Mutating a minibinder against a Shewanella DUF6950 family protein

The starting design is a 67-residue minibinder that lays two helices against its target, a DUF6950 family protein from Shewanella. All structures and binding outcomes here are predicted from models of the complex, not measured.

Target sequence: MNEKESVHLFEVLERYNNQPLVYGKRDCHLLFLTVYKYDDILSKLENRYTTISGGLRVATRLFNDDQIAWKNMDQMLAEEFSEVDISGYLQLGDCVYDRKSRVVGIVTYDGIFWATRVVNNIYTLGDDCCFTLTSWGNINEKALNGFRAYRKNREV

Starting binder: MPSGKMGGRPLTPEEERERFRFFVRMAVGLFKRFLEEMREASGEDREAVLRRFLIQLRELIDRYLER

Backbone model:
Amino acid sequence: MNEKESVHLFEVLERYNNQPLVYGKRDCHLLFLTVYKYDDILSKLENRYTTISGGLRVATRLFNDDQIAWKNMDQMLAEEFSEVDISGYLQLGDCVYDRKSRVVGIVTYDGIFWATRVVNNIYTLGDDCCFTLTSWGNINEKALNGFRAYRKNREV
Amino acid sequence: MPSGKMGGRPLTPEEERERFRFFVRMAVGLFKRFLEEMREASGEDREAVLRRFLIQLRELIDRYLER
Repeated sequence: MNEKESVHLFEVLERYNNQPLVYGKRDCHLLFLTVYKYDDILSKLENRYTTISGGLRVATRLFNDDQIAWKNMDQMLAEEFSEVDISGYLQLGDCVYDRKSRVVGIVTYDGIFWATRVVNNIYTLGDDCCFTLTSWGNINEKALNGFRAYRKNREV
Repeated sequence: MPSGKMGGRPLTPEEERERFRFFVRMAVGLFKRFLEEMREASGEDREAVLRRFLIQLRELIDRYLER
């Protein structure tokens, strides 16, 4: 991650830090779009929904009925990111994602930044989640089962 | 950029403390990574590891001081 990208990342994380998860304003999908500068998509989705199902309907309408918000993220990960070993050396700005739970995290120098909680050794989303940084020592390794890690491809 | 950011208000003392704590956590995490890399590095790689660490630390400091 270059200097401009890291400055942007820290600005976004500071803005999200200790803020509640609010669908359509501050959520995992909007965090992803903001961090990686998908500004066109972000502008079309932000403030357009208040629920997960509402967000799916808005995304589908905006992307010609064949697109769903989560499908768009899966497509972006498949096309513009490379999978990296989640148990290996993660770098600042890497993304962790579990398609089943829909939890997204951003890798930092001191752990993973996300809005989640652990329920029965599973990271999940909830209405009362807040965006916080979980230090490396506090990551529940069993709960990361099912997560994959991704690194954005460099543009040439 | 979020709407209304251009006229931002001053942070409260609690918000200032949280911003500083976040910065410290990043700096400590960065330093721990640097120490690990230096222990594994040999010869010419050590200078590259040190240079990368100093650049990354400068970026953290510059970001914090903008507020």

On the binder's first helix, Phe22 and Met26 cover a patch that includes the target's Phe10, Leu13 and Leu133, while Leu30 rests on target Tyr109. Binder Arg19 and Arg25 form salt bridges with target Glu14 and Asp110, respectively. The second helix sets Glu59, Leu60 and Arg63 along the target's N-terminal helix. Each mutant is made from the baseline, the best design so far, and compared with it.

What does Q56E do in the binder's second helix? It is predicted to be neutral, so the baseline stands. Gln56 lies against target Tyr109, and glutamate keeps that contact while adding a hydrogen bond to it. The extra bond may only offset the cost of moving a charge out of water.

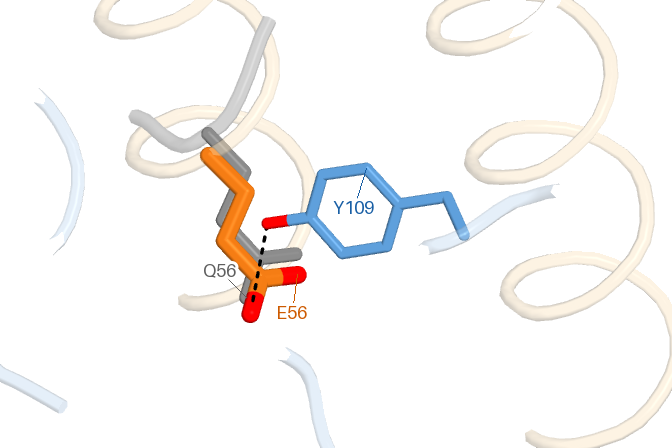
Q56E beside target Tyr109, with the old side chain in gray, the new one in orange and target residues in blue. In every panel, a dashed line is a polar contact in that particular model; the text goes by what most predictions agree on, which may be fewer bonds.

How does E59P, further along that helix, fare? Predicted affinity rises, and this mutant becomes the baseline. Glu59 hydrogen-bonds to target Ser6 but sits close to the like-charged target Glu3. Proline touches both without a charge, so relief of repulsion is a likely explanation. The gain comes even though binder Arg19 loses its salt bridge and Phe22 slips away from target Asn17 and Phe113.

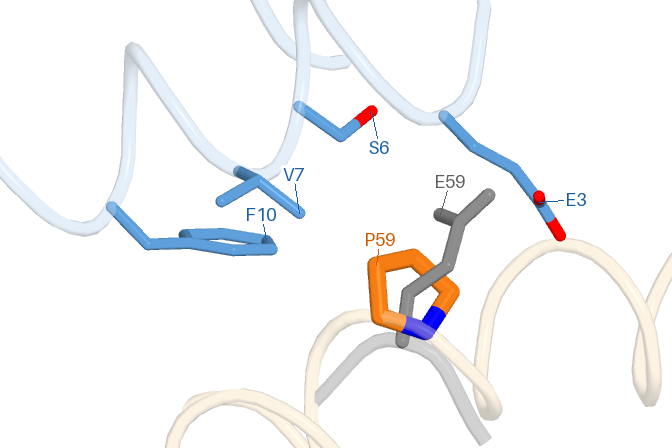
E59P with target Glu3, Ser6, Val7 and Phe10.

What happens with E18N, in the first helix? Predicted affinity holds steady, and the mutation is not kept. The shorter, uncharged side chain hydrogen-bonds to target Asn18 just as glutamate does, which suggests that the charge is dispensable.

==============================

§ How to complete this task:
Wherever the string "from" is found in the listing above, copy the line that contains it.

§ Output for this task:
The starting design is a 67-residue minibinder that lays two helices against its target, a DUF6950 family protein from Shewanella. All structures and binding outcomes here are predicted from models of the complex, not measured.
On the binder's first helix, Phe22 and Met26 cover a patch that includes the target's Phe10, Leu13 and Leu133, while Leu30 rests on target Tyr109. Binder Arg19 and Arg25 form salt bridges with target Glu14 and Asp110, respectively. The second helix sets Glu59, Leu60 and Arg63 along the target's N-terminal helix. Each mutant is made from the baseline, the best design so far, and compared with it.
How does E59P, further along that helix, fare? Predicted affinity rises, and this mutant becomes the baseline. Glu59 hydrogen-bonds to target Ser6 but sits close to the like-charged target Glu3. Proline touches both without a charge, so relief of repulsion is a likely explanation. The gain comes even though binder Arg19 loses its salt bridge and Phe22 slips away from target Asn17 and Phe113.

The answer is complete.